Дед встал, посмотрел в окно, снова сел, почесал затылок:
– Я думаю, жизнью – жизнь творить.
– Как это?
– А вот так: честно жить, детей народить, да не одного. Чтобы пришёл с работы домой, а в доме тепло, бегают дети, пахнет вкусно супом, а жинка улыбается… И не надо более никакого богатства.
Дед опять встал, подошёл к окну, всматриваясь в ночную темноту.
– Ты что сегодня скачешь? – спросил Василий.
– Вот смотрю, передавали по радио осадки местами…. А снег идёт по всему городу!
Мужики засмеялись.
–  На  Новый  год  будут  чистые,  белые  улочки,  –  не  обращая на них внимания, продолжал дед, – на праздник надо быть всем дома, а меня Евгений Иванович не выпускает с больницы.
– Что тебе Новый год, какая разница, где встречать? Всё равно пить не будешь, – сказал Яша.
– Э-э… не скажи! Как Новый год встретишь, так его и проживёшь! Больничного мне не надо. Выходили врачи и спасибо им, а дальше я уж сам. Прощевайте, мужики, – сказал дед и вышел из палаты.
– Что это с ним? Странный какой-то сегодня! – удивился Володя.

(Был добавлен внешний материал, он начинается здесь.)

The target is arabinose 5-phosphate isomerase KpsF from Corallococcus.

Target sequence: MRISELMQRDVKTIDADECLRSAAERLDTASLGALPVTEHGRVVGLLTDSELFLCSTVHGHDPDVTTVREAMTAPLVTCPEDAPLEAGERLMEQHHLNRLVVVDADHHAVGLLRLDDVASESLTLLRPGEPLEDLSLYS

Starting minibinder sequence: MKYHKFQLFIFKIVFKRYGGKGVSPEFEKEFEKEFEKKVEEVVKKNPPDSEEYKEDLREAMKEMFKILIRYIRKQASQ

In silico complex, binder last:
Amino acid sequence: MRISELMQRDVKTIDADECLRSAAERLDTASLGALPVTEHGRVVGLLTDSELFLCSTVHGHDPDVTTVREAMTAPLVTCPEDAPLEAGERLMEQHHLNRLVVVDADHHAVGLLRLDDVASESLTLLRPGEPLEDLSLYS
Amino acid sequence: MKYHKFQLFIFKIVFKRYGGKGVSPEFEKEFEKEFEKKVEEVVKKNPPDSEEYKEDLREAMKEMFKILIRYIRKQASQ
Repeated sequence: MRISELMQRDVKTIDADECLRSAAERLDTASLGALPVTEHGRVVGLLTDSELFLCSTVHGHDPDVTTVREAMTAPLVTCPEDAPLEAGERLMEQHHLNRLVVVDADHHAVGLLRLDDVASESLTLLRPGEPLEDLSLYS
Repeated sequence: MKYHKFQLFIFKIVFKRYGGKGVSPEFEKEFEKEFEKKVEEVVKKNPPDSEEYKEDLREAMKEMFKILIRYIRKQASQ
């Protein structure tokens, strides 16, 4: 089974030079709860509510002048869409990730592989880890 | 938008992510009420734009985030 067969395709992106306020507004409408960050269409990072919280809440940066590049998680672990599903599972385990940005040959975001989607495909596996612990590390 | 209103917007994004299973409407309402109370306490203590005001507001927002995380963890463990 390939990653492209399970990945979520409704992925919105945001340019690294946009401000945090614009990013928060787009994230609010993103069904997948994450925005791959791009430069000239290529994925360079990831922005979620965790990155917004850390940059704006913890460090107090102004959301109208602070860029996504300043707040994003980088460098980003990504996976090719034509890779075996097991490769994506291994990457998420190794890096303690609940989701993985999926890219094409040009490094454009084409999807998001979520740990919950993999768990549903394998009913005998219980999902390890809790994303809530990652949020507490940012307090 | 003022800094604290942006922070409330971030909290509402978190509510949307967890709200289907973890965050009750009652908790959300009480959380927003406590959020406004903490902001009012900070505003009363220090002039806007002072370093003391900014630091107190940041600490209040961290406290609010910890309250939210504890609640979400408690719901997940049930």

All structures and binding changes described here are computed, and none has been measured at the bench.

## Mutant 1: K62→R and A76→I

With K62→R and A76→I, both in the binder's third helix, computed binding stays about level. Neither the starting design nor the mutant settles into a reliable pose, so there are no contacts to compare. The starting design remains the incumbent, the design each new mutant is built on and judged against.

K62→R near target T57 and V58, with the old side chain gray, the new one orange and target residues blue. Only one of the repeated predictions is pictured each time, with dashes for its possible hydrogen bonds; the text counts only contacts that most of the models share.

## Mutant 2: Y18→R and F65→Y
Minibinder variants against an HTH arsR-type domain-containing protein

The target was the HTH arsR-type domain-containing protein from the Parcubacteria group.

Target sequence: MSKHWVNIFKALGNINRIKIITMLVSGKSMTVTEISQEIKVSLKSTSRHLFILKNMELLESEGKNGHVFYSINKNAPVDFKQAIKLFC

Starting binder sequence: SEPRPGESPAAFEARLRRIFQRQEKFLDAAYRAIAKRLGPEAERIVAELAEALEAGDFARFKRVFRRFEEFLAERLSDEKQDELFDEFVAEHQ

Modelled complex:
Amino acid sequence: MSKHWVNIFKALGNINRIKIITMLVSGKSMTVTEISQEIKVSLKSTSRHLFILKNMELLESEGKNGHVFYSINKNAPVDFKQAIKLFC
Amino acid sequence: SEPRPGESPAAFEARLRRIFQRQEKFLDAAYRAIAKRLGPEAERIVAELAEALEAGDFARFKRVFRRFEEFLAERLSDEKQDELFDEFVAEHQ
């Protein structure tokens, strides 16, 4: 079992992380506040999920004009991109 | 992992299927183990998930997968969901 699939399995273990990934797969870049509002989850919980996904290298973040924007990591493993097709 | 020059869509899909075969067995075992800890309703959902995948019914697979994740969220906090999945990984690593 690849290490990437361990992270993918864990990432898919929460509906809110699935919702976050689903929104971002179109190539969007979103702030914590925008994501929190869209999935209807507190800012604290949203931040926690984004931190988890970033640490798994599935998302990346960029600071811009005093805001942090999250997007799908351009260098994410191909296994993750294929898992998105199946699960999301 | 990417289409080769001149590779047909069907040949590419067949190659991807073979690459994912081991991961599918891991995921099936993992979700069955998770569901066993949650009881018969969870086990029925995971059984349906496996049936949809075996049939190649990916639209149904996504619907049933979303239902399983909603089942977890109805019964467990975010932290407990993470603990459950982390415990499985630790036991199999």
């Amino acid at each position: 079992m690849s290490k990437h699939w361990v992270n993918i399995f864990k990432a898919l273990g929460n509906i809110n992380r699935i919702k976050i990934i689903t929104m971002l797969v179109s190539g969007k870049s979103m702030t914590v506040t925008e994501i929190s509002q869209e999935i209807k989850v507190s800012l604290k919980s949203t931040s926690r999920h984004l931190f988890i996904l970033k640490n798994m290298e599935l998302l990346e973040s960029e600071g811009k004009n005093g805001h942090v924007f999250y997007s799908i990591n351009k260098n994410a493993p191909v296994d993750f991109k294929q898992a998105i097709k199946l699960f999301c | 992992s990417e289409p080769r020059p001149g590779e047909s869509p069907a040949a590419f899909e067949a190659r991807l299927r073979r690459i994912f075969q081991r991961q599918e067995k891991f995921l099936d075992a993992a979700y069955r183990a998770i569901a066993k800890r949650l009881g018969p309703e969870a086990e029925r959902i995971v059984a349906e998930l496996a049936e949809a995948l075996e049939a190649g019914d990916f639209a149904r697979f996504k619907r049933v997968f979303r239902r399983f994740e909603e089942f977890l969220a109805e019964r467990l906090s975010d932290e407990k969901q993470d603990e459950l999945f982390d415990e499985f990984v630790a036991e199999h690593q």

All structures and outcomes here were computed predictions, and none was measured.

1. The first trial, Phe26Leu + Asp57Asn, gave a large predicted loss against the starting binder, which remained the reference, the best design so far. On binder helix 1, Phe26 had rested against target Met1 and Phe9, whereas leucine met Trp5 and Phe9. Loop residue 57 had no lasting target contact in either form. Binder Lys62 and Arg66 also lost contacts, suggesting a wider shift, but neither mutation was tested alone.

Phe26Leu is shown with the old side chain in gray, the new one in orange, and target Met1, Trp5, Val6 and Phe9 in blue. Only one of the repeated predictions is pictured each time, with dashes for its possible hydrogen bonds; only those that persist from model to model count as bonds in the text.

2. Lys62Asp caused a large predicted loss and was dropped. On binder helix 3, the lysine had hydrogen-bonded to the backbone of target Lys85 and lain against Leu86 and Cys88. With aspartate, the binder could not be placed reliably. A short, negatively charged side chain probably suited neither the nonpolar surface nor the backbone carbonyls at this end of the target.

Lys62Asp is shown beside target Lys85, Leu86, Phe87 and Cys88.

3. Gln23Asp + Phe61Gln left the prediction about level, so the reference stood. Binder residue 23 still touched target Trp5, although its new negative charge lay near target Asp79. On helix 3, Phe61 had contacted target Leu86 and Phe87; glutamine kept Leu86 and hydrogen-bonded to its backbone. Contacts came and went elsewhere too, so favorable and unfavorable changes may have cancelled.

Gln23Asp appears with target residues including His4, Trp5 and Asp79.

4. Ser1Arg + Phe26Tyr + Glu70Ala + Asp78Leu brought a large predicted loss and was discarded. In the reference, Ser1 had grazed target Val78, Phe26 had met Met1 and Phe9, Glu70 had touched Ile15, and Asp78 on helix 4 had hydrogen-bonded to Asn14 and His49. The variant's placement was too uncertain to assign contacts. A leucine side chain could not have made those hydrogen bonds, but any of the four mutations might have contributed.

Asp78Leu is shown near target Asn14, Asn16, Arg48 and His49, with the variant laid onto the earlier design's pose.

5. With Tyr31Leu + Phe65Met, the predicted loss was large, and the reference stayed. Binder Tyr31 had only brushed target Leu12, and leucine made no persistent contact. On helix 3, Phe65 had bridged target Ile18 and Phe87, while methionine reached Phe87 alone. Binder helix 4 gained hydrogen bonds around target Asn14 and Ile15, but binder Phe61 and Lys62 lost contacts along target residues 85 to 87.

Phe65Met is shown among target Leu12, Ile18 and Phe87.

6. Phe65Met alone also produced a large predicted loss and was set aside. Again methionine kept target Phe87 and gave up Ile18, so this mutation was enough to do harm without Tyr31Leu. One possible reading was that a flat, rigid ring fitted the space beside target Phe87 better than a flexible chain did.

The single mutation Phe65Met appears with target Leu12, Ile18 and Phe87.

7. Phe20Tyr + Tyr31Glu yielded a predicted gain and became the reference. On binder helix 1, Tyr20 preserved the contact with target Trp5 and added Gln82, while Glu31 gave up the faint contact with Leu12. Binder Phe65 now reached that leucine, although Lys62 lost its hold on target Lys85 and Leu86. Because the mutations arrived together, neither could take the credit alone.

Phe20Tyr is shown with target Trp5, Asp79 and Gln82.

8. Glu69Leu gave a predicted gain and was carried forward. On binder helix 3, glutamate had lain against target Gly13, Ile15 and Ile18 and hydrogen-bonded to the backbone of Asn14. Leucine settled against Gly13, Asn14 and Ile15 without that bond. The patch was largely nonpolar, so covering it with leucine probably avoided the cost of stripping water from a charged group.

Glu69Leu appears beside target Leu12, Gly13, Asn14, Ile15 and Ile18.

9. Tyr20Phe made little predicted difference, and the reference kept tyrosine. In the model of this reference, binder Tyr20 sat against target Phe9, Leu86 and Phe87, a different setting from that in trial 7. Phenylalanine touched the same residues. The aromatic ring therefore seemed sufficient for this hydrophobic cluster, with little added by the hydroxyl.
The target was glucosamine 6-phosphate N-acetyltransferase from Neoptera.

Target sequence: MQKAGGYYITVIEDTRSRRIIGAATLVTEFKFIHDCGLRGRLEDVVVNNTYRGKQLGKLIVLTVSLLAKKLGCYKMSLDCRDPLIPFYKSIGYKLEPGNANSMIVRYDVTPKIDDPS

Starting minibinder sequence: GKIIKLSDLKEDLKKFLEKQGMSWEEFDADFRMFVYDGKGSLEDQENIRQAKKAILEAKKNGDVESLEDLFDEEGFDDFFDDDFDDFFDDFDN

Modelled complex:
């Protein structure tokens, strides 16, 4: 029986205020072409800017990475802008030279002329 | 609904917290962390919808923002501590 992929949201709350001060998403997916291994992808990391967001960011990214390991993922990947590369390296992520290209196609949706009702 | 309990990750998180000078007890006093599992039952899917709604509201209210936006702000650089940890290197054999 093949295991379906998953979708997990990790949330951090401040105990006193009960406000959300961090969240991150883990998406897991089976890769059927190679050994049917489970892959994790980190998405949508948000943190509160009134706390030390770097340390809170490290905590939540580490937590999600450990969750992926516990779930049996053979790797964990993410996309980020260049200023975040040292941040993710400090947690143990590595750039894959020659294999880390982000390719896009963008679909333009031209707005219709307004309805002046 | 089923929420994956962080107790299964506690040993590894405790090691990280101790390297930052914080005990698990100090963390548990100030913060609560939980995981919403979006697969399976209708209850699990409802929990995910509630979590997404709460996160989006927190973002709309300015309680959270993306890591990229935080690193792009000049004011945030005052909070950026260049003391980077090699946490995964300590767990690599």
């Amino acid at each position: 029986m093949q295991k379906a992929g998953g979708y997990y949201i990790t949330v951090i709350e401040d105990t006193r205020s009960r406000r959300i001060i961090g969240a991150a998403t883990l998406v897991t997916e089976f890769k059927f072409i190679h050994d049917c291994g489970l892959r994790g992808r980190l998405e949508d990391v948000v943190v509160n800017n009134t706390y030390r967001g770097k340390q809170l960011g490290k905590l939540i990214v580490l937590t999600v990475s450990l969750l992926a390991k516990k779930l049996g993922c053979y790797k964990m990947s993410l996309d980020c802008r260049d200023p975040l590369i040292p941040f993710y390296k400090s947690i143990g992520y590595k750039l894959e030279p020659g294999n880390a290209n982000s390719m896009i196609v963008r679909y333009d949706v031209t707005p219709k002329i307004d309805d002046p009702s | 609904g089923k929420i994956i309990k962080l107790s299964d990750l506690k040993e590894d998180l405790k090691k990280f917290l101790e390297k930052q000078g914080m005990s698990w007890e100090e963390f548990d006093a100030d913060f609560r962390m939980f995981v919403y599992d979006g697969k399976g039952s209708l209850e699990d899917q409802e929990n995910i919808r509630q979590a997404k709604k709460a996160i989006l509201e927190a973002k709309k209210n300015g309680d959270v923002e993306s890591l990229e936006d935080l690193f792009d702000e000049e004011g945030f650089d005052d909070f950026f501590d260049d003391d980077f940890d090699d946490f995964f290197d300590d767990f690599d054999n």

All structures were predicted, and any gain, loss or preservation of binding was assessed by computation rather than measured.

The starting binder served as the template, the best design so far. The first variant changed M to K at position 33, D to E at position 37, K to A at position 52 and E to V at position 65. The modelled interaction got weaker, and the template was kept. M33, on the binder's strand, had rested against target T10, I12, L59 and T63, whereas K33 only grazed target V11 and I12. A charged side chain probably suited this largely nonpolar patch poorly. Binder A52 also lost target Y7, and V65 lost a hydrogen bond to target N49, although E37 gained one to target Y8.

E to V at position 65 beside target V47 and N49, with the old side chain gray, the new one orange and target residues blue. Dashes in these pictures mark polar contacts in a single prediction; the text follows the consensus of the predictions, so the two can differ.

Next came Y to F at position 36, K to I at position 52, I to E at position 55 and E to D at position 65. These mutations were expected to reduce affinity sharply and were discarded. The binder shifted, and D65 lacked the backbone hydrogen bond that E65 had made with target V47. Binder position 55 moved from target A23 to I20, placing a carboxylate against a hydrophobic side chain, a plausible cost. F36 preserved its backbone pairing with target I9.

– Восемьдесят лет – не грех и странным побыть, – протяжно ответил Николай Иванович, продолжая обдумывать слова старика.
– А я вот всё думаю: хлеба пайку давали, а он шесть ртов на шею себе навешал, – сказал Василий, – и вытянул, не сбежал. Я бы, наверно, не смог.
– Я тоже над этим думал. Как бы я поступил? – сказал Николай  Иванович,  –  и  понял,  слабак  я  против  него.  Рожать  второго ребенка с женой не стали, побоялись, не вытянем в это тяжелое время. Как же – в стране перестройка идёт. Едим, что хотим, одежды всякой, дом полон хрусталя, а вот… побоялись!
 До  самой  поздней  ночи  мужики  разговаривали  о  жизни,  о том,  что  этот  худощавый  старик  заставил  их,  сам  того  не  зная, взглянуть на себя со стороны. Он незаметно сдружил их, зажёг в их сердцах лучики добра и света.
Утром, от нечего делать, мужики опять продолжили тот же разговор, и вдруг Василий заметил:
– А что это к нам сегодня дед не идёт?
Володя встал, пошёл в палату к деду Павлу. Вернулся он очень быстро, испуганный, глаза навыкате, и брякнул с порога:
– Дед умер!
Мужики подскочили с кроватей, все вышли в коридор. Из палаты,  где  лежал  дед,  вышла  санитарка  с  охапкой  помятого  постельного белья.
– Когда он скончался? – спросил у неё Василий.
– А почему вы решили, что он скончался? Я ему сказала, – она кивнула головой в сторону Володи, – был дед, и нет деда. Сбежал ваш дедуся с больницы!
– То-то он вчера возле окна прыгал…. Он сына на машине поджидал.–  Ну-у,  силён  дед!  И  вправду  вперёд  меня  выписался!  – засмеялся Николай Иванович и ласково хлопнул Володю по плечу. – Вот, парень, учись жить!